AIM OF THE EXERCISE » Below, find the line containing "The site spans" and the line containing "Valine in place of binder"; reproduce exactly those two and every line between them, omitting pictures.
==== SOURCE INFORMATION ====
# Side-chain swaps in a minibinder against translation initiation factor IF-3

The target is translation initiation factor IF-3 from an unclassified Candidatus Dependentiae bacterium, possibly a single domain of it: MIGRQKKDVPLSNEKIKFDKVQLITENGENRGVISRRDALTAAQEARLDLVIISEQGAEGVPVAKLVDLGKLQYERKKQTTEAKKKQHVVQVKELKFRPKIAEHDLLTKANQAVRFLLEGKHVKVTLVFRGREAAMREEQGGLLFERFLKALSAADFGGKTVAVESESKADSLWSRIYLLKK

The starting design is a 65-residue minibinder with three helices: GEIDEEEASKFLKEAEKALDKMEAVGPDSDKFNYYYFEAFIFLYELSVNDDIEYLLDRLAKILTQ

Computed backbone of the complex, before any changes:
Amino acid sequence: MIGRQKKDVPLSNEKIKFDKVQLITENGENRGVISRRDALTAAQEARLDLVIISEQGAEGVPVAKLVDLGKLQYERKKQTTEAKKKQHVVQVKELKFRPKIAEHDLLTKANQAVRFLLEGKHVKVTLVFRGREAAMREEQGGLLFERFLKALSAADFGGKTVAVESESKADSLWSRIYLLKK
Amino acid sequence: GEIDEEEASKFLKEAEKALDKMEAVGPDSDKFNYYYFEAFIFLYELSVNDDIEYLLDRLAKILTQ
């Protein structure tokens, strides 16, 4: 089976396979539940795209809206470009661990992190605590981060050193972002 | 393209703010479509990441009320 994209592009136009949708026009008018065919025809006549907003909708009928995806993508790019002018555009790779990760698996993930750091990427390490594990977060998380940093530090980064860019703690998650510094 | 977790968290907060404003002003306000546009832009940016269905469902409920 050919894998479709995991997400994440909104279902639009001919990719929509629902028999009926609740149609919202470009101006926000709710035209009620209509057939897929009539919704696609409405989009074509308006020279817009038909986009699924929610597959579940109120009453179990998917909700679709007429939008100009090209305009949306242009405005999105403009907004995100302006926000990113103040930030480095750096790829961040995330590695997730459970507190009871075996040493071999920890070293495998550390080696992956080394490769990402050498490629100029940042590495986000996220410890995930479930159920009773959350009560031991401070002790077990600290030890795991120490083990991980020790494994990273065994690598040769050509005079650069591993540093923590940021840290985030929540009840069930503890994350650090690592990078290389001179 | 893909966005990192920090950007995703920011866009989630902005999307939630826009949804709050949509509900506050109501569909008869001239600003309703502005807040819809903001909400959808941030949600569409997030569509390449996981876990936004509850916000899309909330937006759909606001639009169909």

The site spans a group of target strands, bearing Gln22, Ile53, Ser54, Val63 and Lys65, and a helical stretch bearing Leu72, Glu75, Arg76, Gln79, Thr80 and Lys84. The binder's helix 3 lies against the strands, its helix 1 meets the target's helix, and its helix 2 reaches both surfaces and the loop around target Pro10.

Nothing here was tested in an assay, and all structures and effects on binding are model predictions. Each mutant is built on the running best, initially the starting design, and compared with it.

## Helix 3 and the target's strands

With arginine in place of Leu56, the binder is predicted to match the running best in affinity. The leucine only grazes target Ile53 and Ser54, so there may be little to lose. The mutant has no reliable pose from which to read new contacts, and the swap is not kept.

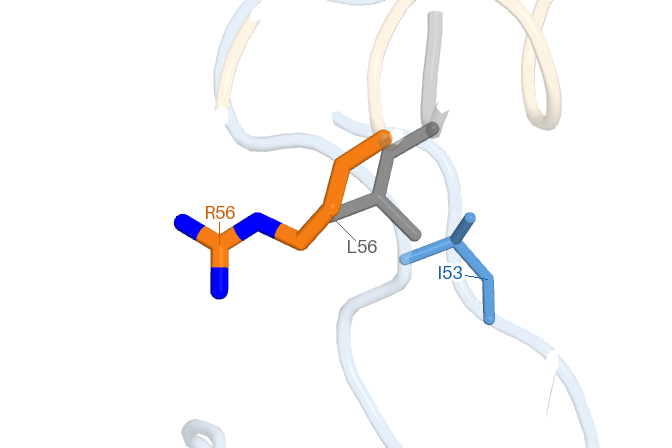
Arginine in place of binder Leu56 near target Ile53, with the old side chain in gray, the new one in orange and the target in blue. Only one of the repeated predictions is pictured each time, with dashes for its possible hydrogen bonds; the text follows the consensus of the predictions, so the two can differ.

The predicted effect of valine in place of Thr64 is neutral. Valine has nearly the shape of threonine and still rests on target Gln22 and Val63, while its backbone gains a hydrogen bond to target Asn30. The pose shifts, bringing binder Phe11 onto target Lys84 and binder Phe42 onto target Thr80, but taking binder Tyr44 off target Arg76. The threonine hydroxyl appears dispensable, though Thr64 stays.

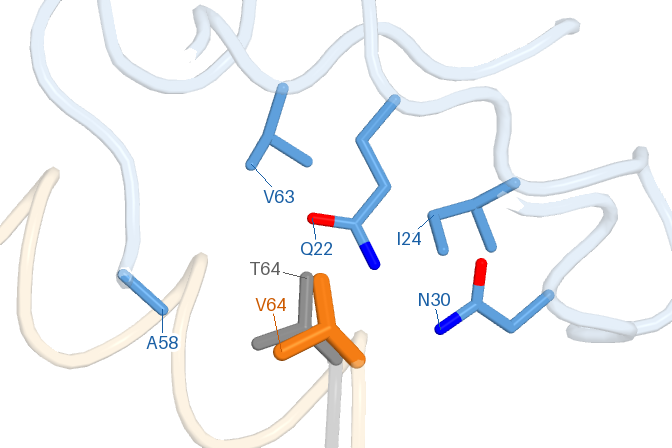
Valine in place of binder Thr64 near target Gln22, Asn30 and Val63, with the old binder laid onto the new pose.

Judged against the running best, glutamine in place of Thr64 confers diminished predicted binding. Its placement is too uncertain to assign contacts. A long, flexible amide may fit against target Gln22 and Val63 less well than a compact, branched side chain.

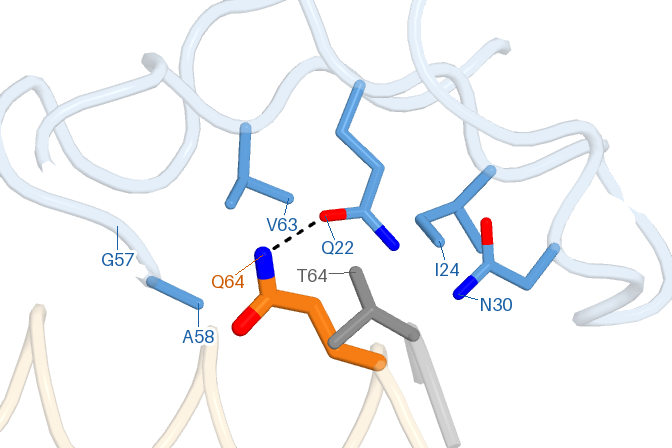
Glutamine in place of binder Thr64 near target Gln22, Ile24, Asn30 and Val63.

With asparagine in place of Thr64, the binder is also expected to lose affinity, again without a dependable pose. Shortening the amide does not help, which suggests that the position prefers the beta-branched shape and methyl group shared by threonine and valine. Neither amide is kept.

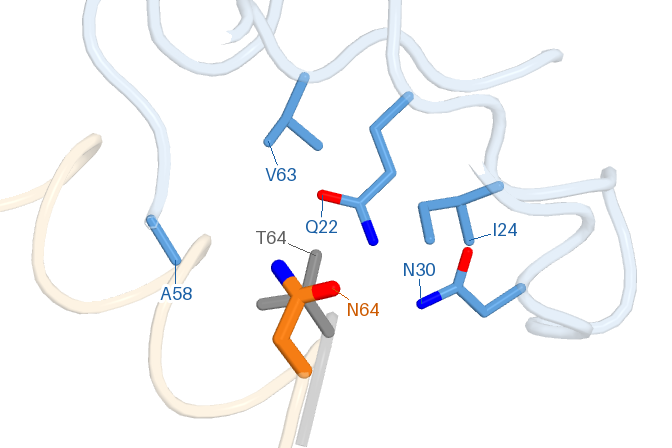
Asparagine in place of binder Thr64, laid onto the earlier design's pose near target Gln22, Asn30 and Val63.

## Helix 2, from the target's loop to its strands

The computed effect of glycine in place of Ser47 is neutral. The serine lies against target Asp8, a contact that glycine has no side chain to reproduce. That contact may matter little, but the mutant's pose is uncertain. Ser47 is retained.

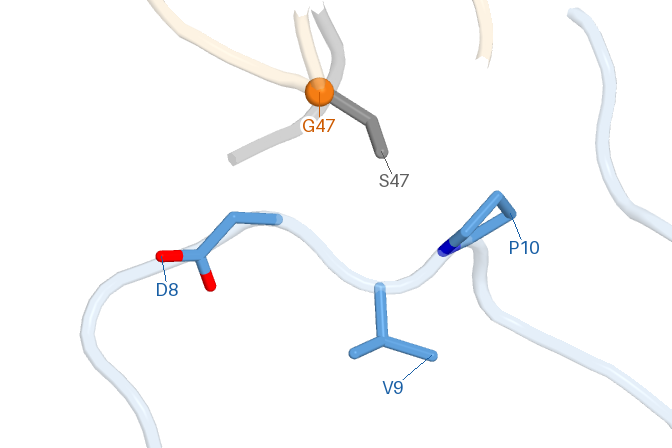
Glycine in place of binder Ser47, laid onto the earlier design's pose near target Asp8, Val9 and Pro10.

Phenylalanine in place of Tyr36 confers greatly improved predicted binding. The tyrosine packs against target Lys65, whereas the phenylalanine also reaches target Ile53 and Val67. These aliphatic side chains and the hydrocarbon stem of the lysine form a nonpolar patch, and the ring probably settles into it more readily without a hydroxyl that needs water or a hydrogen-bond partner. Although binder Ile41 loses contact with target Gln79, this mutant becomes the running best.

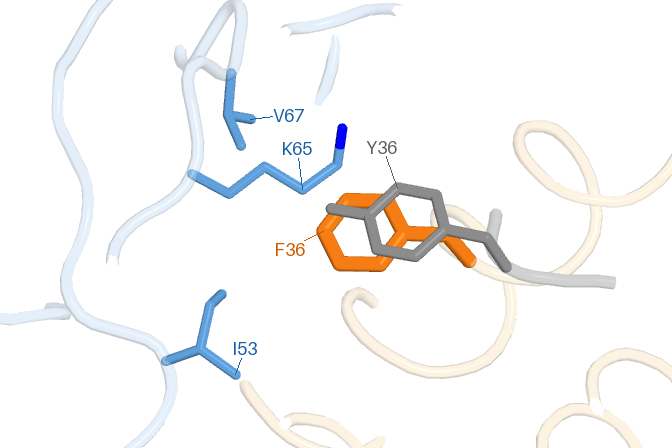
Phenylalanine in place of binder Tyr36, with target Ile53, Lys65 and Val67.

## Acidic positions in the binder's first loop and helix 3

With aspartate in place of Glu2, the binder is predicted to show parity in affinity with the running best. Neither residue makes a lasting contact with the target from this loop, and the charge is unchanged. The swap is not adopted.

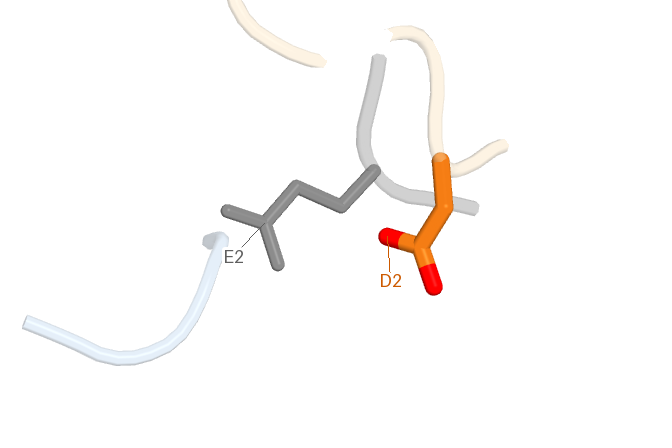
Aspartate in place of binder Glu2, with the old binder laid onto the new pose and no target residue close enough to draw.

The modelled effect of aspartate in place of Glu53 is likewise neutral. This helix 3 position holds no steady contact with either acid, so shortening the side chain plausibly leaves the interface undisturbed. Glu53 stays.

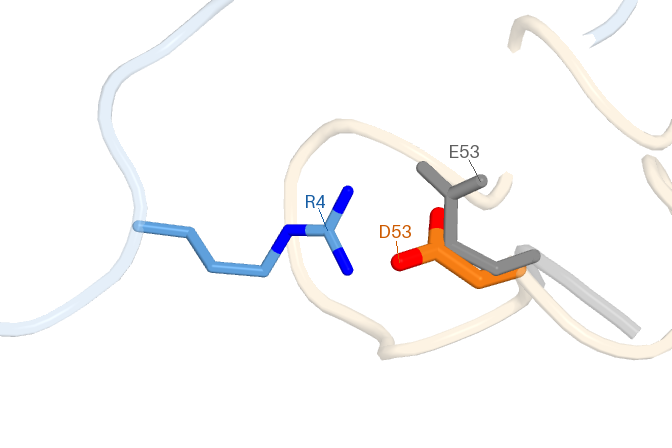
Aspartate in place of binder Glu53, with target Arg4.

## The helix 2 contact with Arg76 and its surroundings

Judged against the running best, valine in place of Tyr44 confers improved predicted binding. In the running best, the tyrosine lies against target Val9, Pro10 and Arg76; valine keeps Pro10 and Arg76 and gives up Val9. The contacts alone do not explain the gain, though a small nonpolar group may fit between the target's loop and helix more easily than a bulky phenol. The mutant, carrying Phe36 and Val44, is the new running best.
====
FINAL ANSWER »
The site spans a group of target strands, bearing Gln22, Ile53, Ser54, Val63 and Lys65, and a helical stretch bearing Leu72, Glu75, Arg76, Gln79, Thr80 and Lys84. The binder's helix 3 lies against the strands, its helix 1 meets the target's helix, and its helix 2 reaches both surfaces and the loop around target Pro10.

Nothing here was tested in an assay, and all structures and effects on binding are model predictions. Each mutant is built on the running best, initially the starting design, and compared with it.

## Helix 3 and the target's strands

With arginine in place of Leu56, the binder is predicted to match the running best in affinity. The leucine only grazes target Ile53 and Ser54, so there may be little to lose. The mutant has no reliable pose from which to read new contacts, and the swap is not kept.

Arginine in place of binder Leu56 near target Ile53, with the old side chain in gray, the new one in orange and the target in blue. Only one of the repeated predictions is pictured each time, with dashes for its possible hydrogen bonds; the text follows the consensus of the predictions, so the two can differ.

The predicted effect of valine in place of Thr64 is neutral. Valine has nearly the shape of threonine and still rests on target Gln22 and Val63, while its backbone gains a hydrogen bond to target Asn30. The pose shifts, bringing binder Phe11 onto target Lys84 and binder Phe42 onto target Thr80, but taking binder Tyr44 off target Arg76. The threonine hydroxyl appears dispensable, though Thr64 stays.

Valine in place of binder Thr64 near target Gln22, Asn30 and Val63, with the old binder laid onto the new pose.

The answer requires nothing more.